2. Stewardship: The best chief executives build a performance culture on the foundation of a stewardship mindset. They instill in their workforce an owner’s thought process, results-orientation and reward system. Premier business leaders attract talent that is motivated by a role to be fulfilled, not just a position to be occupied. They draw people who want to work for an organization that makes clear the outcomes for which they have responsibility, and the resources at their disposal to achieve them, and then lets them loose to “own” those results.
Stewardship will be either encouraged or inhibited by the company’s pay strategy. If you want employees to think like owners (become stewards), then the way they are compensated should mirror how shareholders achieve their earnings—at least long-term. At a minimum, this means the chief executive’s approach to value sharing must maintain a balance between rewarding short and sustained performance. Employees must be able to adopt a long-view in their decision-making without surrendering their attention on what the business needs to achieve in the next three, six or 12 months. If your rewards strategy pushes their attention too far in one direction at the expense of the other, then the unified financial vision for growth crumbles—or at least is stifled.
3. Partnership: High performing CEOs don’t want employees. They want growth partners. They want “gamers,” people willing to get themselves dirty, make sacrifices and do what is necessary to succeed. So, how do they achieve that?
A sense of partnership with employees is achieved by promoting a compelling purpose the business and its workforce can only achieve together. And the most successful business leaders are expert at finding out how and why that purpose would matter to their employees. Sherry Hakimi, founder and CEO of Sparktures, explained it this way in an article for Fast Company:
What makes some companies wildly successful while others flop?
Starting and surviving in today’s economy is hard, but the companies that figure it out have something in common: the pursuit of purpose, alongside the pursuit of profit. A purpose mobilizes people in a way that pursuing profits alone never will. For a company to thrive, it needs to infuse its purpose in all that it does.
An organization without purpose manages people and resources, while an organization with purpose mobilizes people and resources. Purpose is a key ingredient for a strong, sustainable, scalable organizational culture. It’s an unseen-yet-ever-present element that drives an organization. It can be a strategic starting point, a product differentiator, and an organic attractor of users and customers.

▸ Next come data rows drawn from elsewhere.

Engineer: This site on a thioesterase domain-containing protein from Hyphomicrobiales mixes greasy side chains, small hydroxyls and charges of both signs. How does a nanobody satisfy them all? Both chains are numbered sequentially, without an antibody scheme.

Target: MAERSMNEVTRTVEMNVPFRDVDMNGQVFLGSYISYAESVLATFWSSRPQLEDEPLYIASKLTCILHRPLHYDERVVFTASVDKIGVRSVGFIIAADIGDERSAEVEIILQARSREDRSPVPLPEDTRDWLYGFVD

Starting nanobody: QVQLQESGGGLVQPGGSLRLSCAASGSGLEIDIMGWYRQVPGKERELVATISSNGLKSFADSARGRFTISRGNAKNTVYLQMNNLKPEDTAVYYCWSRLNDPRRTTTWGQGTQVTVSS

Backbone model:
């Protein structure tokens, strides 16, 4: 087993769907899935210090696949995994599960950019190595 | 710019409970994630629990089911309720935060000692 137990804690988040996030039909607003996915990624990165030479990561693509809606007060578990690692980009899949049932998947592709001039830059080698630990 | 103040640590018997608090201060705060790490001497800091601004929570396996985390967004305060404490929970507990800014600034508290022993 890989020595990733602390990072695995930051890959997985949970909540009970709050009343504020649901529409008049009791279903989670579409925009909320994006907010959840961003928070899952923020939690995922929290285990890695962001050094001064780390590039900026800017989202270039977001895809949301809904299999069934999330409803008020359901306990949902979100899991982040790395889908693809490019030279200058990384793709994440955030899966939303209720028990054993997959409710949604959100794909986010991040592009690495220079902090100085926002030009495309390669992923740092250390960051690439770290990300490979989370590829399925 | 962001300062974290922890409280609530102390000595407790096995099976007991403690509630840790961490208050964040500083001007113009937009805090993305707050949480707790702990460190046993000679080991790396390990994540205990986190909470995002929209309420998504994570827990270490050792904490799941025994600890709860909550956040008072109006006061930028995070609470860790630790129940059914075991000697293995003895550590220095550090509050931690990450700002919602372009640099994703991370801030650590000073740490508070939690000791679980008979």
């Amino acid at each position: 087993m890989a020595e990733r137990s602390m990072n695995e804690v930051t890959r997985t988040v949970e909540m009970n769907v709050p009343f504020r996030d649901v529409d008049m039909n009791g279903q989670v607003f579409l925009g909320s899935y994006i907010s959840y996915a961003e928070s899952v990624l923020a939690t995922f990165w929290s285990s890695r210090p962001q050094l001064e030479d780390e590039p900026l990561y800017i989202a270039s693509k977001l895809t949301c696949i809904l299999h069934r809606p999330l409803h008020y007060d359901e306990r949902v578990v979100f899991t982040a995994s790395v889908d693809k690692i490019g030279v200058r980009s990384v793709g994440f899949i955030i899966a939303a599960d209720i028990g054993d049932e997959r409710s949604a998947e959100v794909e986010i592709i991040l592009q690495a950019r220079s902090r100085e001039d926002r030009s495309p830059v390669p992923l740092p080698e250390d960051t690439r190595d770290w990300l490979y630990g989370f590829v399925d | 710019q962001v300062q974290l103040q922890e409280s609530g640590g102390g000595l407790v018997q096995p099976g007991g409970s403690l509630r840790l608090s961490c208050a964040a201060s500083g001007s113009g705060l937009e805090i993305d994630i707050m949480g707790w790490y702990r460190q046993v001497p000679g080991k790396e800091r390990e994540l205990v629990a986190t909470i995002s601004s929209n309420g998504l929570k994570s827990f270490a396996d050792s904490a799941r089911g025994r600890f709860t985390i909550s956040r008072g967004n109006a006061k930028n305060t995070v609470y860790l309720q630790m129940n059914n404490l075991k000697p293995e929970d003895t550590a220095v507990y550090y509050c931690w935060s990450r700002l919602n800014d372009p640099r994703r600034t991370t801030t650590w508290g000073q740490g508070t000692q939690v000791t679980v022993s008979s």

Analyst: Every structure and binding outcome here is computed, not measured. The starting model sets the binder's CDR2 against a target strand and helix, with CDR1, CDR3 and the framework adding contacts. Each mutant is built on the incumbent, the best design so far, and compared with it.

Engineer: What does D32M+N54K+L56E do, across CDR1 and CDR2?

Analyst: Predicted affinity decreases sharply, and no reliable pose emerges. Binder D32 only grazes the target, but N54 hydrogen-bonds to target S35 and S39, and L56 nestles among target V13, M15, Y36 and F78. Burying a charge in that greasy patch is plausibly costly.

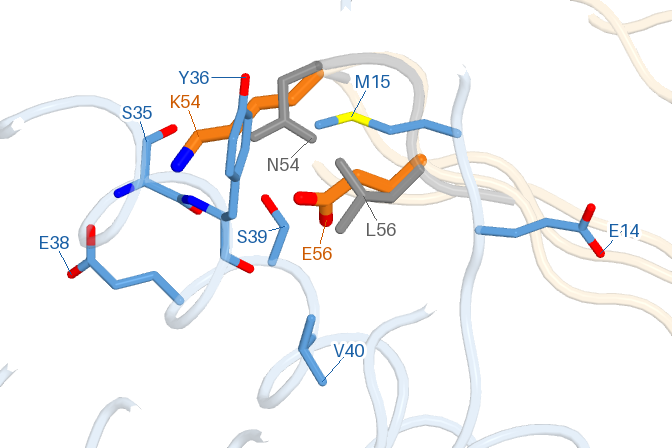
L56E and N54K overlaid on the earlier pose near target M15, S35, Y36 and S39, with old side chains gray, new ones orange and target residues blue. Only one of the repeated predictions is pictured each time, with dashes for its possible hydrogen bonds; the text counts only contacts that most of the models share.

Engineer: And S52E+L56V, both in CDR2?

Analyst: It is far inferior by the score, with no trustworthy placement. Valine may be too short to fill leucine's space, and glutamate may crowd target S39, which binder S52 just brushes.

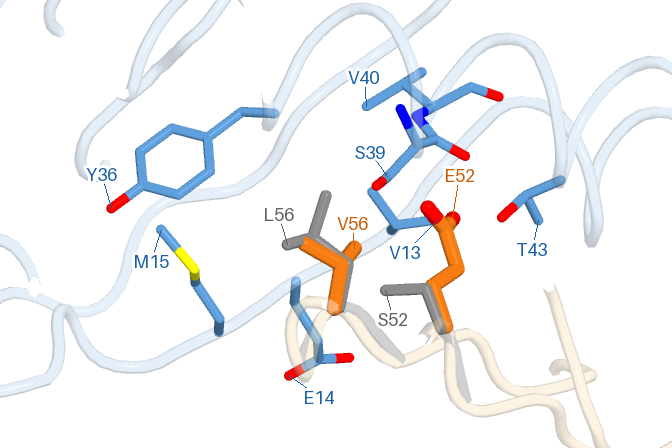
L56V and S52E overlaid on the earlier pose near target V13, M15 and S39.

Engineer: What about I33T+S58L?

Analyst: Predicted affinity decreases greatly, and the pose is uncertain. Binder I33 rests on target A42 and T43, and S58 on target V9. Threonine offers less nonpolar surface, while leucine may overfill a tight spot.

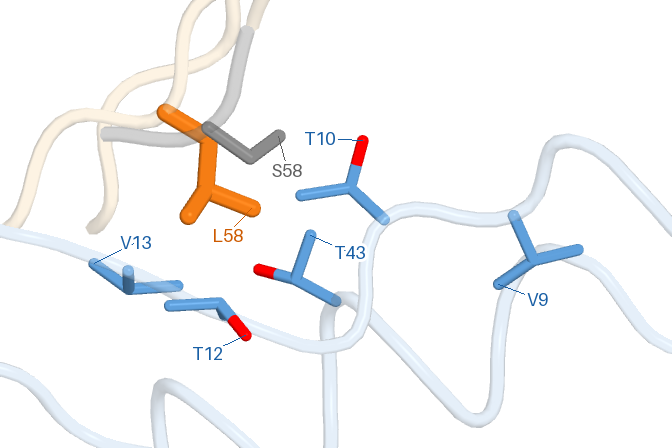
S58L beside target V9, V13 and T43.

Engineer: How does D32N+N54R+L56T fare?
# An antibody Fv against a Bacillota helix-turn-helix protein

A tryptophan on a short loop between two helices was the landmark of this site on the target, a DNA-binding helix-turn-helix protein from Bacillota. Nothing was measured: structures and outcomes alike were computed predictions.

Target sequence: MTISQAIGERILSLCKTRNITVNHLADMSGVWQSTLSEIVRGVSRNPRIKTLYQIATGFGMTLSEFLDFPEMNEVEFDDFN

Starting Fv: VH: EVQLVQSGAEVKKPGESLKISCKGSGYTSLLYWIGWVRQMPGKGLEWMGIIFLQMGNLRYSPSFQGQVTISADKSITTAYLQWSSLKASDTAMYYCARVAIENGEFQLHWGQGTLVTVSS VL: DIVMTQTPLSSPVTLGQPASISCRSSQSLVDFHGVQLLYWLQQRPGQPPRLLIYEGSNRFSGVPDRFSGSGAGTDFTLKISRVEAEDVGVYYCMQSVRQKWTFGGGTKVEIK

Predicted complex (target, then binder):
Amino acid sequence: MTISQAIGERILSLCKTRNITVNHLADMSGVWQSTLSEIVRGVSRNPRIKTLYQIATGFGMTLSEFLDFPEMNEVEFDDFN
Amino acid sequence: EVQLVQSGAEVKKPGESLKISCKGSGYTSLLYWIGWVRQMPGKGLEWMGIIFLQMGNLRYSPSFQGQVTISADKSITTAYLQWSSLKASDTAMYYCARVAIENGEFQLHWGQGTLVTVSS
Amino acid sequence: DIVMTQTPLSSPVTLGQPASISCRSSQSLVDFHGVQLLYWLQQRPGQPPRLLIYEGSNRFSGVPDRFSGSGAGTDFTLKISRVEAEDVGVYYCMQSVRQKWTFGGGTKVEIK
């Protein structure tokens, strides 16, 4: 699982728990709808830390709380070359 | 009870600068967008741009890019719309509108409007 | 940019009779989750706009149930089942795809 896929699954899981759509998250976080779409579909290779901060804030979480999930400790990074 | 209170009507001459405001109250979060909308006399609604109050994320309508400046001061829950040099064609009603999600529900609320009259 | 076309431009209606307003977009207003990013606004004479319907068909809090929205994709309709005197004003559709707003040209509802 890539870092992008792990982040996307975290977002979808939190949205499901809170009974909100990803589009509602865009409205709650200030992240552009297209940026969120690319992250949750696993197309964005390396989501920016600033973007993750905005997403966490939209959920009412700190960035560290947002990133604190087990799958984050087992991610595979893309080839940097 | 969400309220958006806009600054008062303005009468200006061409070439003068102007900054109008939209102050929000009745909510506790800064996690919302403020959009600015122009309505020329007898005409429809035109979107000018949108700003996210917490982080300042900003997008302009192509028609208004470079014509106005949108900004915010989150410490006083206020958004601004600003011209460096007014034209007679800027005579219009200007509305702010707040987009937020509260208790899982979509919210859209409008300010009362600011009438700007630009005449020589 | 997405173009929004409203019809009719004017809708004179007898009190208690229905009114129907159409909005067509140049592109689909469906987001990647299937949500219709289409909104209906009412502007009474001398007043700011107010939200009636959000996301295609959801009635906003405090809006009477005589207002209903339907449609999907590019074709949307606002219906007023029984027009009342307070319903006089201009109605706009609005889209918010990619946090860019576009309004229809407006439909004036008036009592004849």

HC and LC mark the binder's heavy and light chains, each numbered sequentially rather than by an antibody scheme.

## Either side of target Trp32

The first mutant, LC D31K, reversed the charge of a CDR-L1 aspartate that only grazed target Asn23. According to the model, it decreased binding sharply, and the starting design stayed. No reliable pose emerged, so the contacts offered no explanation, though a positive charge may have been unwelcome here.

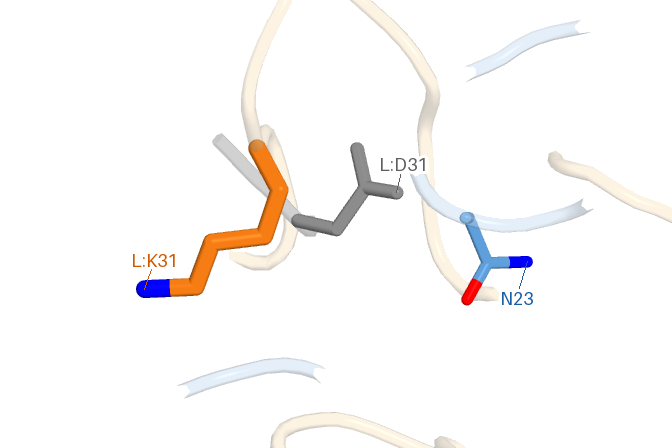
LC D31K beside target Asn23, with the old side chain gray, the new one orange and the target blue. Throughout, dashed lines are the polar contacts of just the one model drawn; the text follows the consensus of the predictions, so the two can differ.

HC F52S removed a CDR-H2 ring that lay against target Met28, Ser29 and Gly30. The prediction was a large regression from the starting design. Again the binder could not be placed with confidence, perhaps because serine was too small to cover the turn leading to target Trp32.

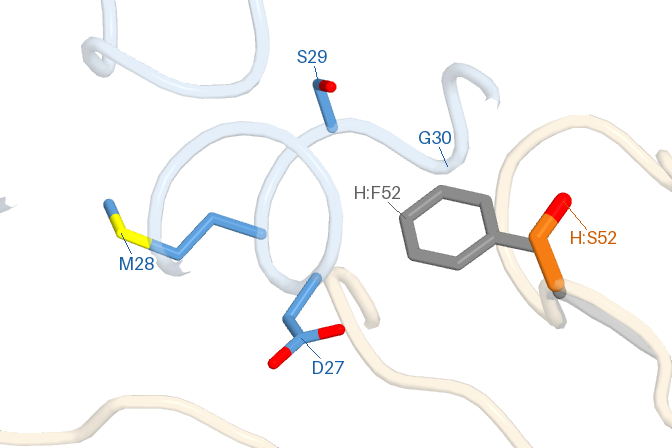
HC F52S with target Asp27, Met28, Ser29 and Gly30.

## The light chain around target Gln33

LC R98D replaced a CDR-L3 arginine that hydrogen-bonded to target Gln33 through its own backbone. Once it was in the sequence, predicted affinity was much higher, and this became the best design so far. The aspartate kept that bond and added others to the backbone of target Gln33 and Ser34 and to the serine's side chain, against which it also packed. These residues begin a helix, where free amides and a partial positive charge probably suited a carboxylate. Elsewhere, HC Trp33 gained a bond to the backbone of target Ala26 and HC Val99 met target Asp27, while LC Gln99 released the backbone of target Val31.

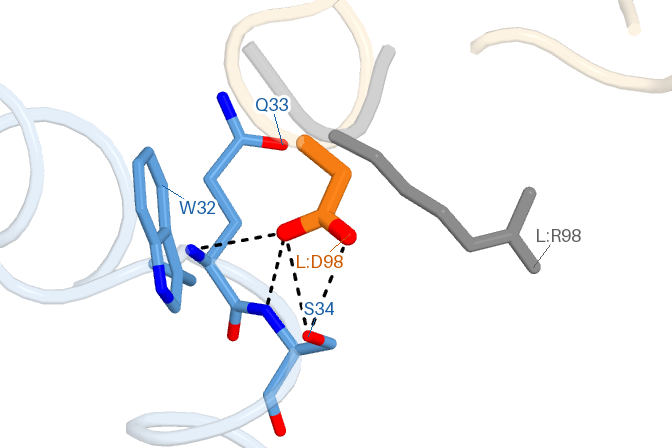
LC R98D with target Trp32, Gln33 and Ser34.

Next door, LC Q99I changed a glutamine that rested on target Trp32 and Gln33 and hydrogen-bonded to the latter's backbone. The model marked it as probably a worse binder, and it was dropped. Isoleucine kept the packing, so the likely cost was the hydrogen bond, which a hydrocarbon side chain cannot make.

Note that Sherry emphasizes that purpose and profit are not mutually exclusive pursuits. In fact, she suggests that purpose is the mobilization spark that gets employees to understand why profits matter. It is the key to fulfilling the company and employee unified purpose. She offers this example:
Among its initiatives as a certified B-Corp, Etsy has collaborated with governments in Rockland, Illinois, as well as in New York to offer free entrepreneurship courses for underemployed and unemployed residents. Though it’s not mandatory, the course also includes assistance in setting up a store on Etsy’s platform. This is shared value at its best; Etsy adds more artists and artisan sellers to its platform while empowering underemployed and unemployed participants with the ability to generate supplemental income—or even a full-time job.
Purpose-fueled profits are lasting profits. And lasting profits create enduring companies that can, in turn, continue to support worthy purposes. This is the aim of business leaders who are succeeding at the highest levels.
Line of sight, stewardship and partnership form a powerful combination to create a unified financial vision for growing a business. And creating that kind of alignment should be a primary criterion for measuring CEO success—in my humble opinion.